1
穿过耀眼的阳光,钻进一片高楼的阴影,吴欢感觉身上刚泼了一盆热水,又被泼了一盆凉水,不由得就打了个悚。这时,他看到她站在对面,小花园的矮篱旁,若有所思地盯着他。
纷乱的色斑在她身后晃动,城市的喧哗之声在他们四周翻滚。
他走到她面前:“是你?”
“你还认得我?”她说。
“黄色小说的黄,小巧玲珑的小,温润如玉的玉。”他感到笑意像水一样在自己脸上漫开。
“你还是那个吴欢。
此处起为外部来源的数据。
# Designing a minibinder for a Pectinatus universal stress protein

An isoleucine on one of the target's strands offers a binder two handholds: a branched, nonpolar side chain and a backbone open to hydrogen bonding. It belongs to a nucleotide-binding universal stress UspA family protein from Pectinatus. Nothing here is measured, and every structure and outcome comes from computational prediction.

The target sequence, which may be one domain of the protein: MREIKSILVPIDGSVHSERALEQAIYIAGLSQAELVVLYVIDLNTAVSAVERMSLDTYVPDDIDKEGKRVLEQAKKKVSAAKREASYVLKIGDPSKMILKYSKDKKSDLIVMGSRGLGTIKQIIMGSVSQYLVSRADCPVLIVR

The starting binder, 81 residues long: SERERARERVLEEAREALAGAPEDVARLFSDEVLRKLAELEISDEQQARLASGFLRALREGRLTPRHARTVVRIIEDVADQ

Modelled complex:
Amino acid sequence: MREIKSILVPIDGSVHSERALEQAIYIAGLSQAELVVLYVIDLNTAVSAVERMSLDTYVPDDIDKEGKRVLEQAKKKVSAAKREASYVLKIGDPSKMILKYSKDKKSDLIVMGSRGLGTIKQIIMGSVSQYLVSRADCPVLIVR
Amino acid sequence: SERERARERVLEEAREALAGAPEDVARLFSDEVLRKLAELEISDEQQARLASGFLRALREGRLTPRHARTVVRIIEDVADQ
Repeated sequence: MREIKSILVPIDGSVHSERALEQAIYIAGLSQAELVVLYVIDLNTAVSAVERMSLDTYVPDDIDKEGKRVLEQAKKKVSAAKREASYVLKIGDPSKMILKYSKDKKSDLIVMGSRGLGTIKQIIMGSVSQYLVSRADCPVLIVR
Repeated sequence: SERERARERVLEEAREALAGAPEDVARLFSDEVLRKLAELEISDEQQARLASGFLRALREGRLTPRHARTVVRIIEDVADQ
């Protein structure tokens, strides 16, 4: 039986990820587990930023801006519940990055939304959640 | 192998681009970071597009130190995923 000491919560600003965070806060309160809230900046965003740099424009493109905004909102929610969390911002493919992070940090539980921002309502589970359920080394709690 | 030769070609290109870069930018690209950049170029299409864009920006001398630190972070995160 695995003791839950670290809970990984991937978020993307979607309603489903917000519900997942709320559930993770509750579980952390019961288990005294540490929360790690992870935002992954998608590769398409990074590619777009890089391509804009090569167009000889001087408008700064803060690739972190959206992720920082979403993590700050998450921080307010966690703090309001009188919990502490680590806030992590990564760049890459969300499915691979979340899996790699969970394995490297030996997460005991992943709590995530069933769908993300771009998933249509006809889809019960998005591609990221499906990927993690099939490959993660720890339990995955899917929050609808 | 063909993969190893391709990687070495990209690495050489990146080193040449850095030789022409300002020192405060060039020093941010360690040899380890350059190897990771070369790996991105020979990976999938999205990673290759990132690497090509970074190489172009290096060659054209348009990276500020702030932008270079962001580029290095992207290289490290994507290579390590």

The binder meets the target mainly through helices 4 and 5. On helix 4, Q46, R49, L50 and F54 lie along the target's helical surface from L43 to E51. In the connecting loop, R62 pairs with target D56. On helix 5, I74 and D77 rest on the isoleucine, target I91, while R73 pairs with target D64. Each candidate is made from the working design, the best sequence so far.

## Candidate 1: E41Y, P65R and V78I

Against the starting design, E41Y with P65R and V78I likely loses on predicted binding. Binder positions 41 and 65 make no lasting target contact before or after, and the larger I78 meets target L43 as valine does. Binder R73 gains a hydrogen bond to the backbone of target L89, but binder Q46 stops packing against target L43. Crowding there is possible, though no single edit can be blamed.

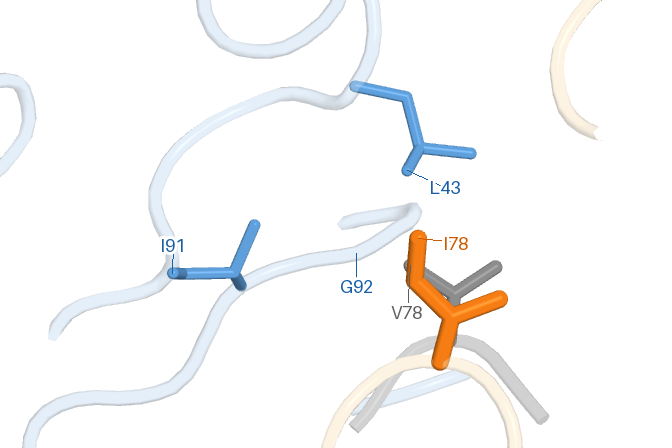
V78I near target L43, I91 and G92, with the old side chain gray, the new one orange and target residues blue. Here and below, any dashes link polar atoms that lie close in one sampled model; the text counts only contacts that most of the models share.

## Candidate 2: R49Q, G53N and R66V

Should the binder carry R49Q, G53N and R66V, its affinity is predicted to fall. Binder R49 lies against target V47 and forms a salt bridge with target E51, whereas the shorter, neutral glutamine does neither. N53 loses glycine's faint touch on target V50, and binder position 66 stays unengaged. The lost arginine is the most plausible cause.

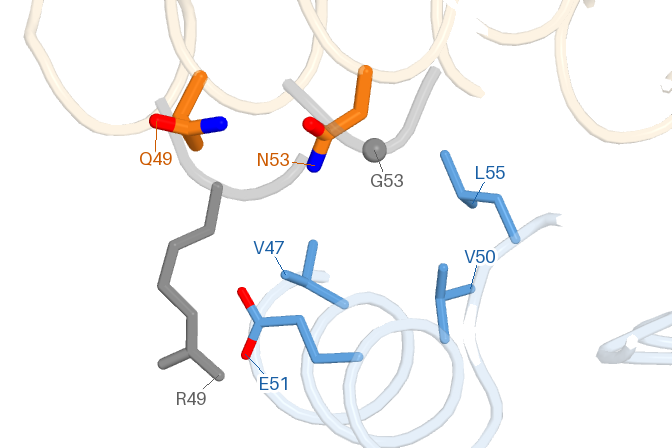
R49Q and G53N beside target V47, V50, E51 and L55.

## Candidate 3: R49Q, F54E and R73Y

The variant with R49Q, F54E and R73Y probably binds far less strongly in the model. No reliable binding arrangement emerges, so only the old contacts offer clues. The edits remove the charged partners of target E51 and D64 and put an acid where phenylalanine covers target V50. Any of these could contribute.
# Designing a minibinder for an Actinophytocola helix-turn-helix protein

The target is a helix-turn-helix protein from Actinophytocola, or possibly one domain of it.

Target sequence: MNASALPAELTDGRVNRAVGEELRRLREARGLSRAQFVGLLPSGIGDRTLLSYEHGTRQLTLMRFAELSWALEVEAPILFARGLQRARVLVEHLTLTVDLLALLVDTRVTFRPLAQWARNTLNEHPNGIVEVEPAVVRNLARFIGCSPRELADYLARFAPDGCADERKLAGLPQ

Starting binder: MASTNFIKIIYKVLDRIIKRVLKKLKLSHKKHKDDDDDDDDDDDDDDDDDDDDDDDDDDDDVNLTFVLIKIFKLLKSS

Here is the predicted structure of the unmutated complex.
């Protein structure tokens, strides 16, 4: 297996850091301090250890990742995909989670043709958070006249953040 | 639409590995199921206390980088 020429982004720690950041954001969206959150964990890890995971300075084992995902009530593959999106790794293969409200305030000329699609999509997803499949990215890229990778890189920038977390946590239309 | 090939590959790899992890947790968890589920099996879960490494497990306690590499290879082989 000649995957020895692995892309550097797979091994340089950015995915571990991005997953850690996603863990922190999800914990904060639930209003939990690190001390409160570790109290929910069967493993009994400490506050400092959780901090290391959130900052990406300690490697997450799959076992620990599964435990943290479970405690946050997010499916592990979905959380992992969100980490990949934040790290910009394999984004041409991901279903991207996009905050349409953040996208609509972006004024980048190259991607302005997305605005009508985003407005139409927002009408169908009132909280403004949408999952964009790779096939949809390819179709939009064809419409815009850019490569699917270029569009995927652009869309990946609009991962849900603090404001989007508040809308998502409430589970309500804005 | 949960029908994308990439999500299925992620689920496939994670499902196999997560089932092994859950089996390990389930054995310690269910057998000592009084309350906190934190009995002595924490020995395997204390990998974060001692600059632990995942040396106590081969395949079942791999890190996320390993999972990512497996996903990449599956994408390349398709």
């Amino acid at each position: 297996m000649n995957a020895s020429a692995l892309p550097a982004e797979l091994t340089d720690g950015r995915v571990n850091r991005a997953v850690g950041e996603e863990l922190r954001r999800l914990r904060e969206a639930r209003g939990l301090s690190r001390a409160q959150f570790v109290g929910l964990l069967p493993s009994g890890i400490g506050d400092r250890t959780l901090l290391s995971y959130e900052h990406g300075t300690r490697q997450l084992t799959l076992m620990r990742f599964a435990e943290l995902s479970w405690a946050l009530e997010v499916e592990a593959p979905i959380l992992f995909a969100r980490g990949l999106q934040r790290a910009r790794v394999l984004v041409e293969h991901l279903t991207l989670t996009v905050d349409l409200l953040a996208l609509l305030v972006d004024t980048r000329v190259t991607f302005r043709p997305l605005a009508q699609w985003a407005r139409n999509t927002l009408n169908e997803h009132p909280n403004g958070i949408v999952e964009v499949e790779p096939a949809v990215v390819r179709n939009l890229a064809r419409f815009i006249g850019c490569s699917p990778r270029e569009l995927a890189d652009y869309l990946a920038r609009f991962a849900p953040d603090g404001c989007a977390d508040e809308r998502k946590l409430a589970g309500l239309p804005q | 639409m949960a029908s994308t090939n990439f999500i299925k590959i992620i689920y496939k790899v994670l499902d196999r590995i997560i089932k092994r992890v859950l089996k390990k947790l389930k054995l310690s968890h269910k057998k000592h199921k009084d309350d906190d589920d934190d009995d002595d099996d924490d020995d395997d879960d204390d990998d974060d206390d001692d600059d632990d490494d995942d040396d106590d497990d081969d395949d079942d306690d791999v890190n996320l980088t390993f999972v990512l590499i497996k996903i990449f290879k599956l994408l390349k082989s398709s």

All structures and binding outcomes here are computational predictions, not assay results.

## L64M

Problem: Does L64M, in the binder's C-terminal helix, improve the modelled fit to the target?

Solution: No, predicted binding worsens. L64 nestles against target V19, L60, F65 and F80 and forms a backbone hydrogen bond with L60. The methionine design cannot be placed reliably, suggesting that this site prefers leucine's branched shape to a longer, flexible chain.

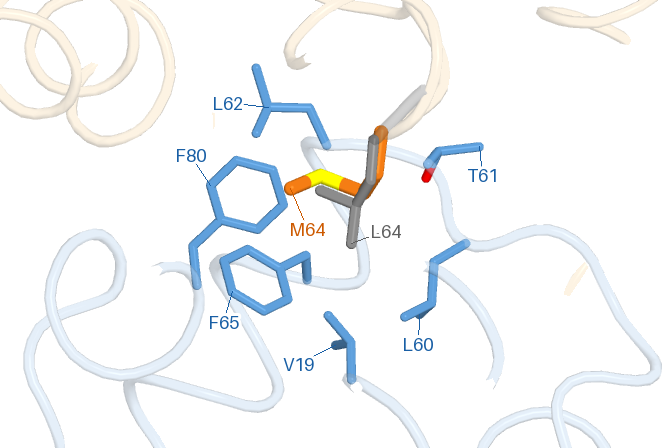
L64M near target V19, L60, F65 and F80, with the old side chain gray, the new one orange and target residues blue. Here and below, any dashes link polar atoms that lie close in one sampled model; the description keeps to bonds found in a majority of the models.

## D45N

”黄小玉说。
“我还能是谁?”他快速地瞟了她脸上一眼,“你还是老样子啊。”
“老了的样子。”她细密的白牙咬了咬下嘴唇。
从前,那排白牙也咬过他的,在他的肩膀上,曾留下过半月形的牙痕。他的肩膀隐约地疼了一下。
“你一直在城里?”
“一直在。”她说。
“奇怪,这几年,一直没碰见你。”
“这有啥奇怪的,每个人的生活轨迹不一样嘛。”她说。
“是啊,”他瞟瞟她背上枣红色的登山包,“你这是要去哪?”
“桃花源。”
他的眼皮跳了一下:“旅游?”
“不是,是新开发的,一个仿桃花源也叫桃花源的地方,我去那隐居。”她翻起手腕看一眼表,抓住他的袖子往花园里拉,“我还有点时间,既然老天让我们遇见,就陪我聊聊吧。也许这是我最后一次见你了。”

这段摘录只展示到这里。